WORK ITEM
Copy each line of the records below that mentions the word "leaves".

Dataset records

☆ ☆ ☆ ☆ ☆

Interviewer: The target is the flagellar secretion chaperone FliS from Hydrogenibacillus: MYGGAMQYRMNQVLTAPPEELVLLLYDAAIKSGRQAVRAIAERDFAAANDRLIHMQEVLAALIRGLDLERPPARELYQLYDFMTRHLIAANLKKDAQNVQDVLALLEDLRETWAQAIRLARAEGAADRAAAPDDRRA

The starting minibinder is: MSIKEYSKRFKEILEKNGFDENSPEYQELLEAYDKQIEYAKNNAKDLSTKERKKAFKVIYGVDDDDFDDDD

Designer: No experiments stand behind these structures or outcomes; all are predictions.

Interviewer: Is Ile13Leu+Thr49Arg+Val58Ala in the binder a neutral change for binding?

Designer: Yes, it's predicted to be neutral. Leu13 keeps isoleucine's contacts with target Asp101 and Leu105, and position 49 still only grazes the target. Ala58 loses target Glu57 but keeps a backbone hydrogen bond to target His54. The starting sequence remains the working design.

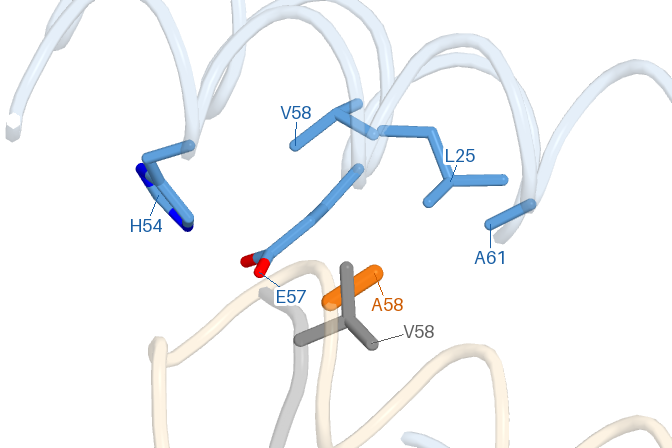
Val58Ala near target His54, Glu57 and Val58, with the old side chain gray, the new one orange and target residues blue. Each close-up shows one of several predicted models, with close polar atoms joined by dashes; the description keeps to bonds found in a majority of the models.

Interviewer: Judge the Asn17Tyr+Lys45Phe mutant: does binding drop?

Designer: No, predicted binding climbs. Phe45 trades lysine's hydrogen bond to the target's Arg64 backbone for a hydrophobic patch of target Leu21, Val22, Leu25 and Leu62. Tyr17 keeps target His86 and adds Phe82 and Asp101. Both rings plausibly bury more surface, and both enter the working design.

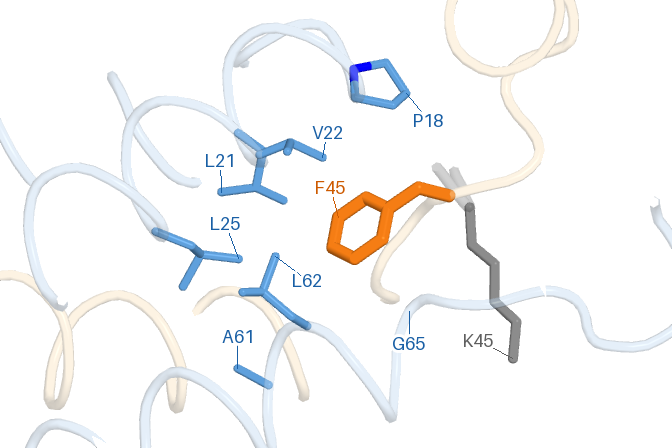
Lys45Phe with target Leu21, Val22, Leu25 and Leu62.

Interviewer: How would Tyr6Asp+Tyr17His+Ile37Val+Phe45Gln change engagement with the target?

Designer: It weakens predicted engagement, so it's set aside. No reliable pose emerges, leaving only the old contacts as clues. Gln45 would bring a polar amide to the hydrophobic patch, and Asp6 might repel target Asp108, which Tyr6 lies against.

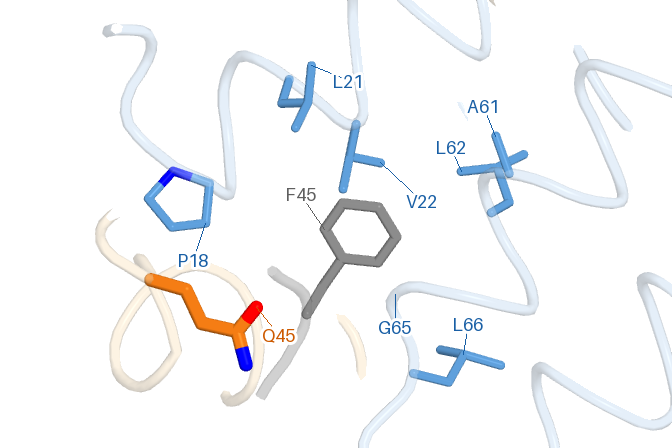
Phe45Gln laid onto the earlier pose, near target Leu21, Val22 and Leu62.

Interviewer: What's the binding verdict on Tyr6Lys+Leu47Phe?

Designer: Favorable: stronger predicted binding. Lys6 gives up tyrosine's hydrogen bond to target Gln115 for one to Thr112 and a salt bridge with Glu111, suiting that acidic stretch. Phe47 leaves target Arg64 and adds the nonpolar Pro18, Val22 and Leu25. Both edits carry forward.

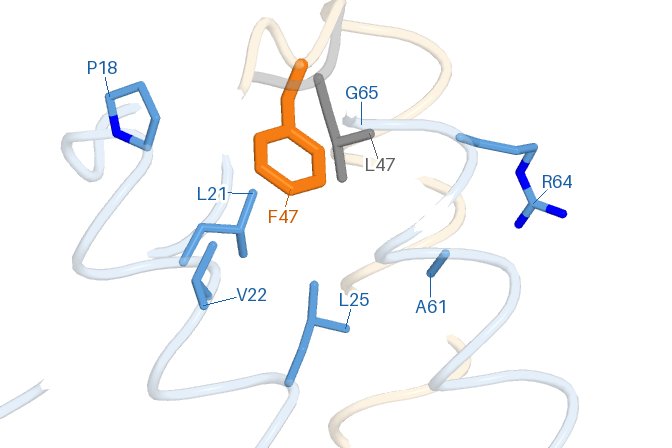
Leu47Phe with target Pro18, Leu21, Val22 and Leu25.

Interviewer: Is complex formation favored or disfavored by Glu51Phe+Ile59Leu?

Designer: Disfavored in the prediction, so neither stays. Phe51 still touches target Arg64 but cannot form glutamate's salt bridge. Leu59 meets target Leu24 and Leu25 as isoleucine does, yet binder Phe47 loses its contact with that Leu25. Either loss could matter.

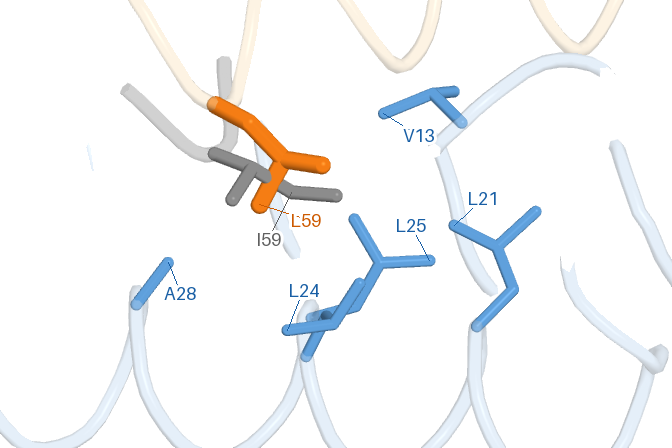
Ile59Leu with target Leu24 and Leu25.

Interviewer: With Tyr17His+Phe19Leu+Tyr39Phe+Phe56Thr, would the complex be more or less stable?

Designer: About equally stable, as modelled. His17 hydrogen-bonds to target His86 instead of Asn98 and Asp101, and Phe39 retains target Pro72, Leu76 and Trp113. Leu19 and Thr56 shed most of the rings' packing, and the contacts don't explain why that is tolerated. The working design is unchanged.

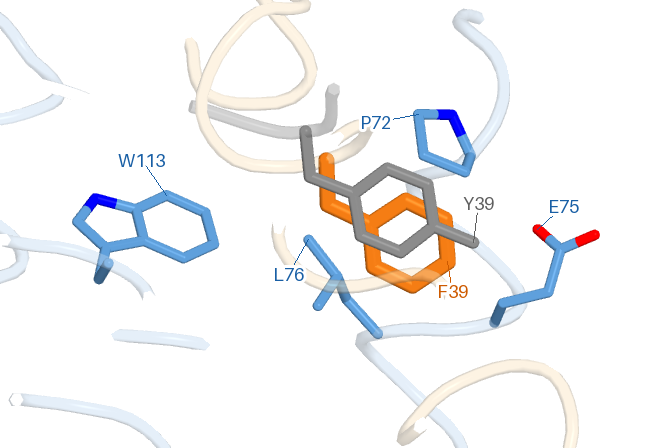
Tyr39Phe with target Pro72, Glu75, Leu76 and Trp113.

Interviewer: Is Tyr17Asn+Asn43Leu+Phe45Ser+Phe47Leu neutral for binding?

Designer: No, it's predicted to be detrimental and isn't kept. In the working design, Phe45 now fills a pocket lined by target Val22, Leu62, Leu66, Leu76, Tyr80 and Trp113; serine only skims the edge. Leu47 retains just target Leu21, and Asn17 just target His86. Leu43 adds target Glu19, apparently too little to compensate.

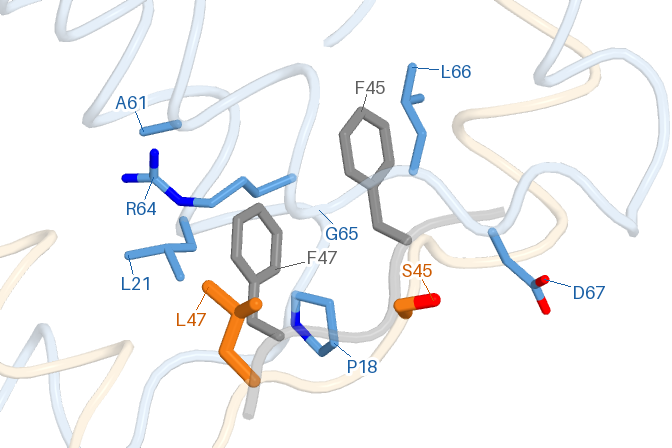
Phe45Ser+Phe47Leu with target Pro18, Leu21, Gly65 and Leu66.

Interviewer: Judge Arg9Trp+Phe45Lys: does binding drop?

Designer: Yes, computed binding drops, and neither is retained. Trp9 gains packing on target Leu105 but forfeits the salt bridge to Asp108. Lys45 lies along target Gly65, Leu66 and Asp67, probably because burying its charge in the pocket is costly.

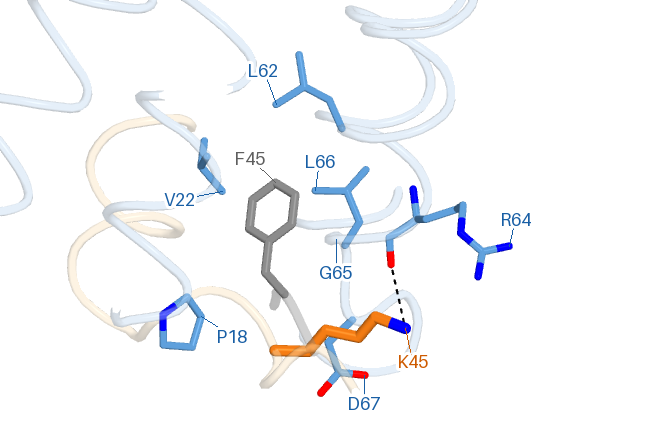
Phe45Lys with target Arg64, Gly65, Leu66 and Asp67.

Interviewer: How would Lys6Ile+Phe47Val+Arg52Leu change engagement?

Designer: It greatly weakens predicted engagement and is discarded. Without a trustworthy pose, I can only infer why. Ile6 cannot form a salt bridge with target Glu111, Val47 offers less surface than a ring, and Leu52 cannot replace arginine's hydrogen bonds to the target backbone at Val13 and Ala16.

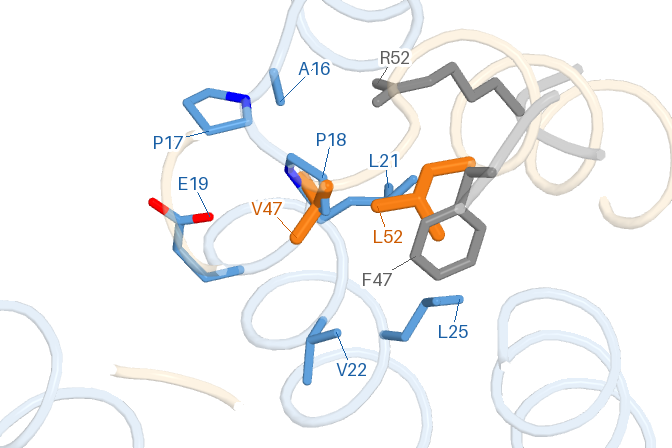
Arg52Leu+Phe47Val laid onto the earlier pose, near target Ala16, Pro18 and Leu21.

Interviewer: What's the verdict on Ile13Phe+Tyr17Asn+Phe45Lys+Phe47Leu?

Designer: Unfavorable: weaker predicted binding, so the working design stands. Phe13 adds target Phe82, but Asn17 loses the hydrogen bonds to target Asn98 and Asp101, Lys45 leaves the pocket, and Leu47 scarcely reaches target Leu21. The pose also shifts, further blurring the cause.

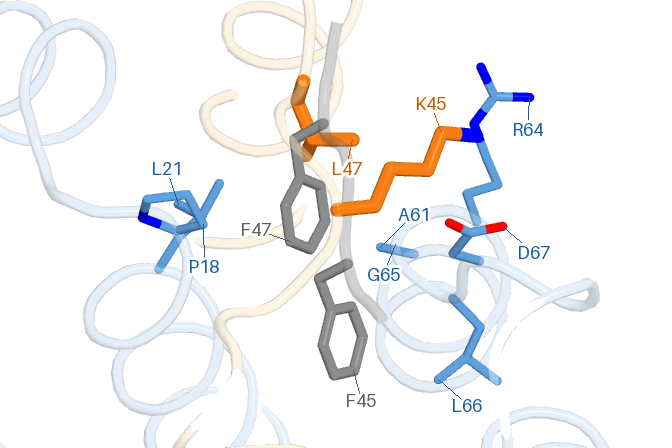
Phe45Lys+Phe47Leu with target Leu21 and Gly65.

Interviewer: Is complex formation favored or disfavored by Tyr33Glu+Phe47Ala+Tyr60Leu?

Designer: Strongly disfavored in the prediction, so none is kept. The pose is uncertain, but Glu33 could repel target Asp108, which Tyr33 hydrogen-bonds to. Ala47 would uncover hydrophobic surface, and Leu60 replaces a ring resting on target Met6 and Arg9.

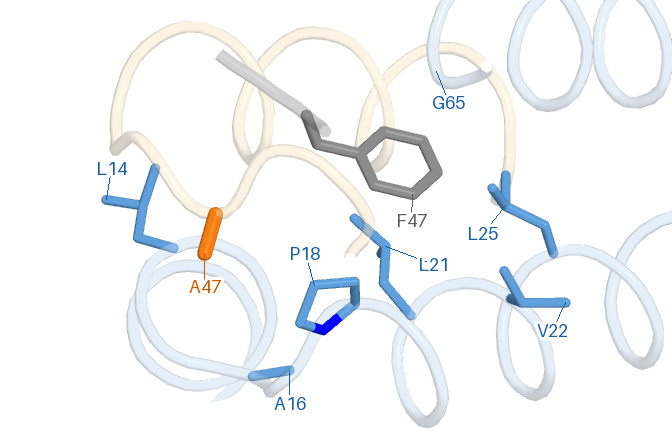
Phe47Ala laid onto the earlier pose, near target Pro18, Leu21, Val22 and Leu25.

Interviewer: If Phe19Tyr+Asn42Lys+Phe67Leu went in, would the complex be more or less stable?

☆ ☆ ☆ ☆ ☆

COMPLETED TASK
Designer: Favorable: stronger predicted binding. Lys6 gives up tyrosine's hydrogen bond to target Gln115 for one to Thr112 and a salt bridge with Glu111, suiting that acidic stretch. Phe47 leaves target Arg64 and adds the nonpolar Pro18, Val22 and Leu25. Both edits carry forward.
Designer: Unfavorable: weaker predicted binding, so the working design stands. Phe13 adds target Phe82, but Asn17 loses the hydrogen bonds to target Asn98 and Asp101, Lys45 leaves the pocket, and Leu47 scarcely reaches target Leu21. The pose also shifts, further blurring the cause.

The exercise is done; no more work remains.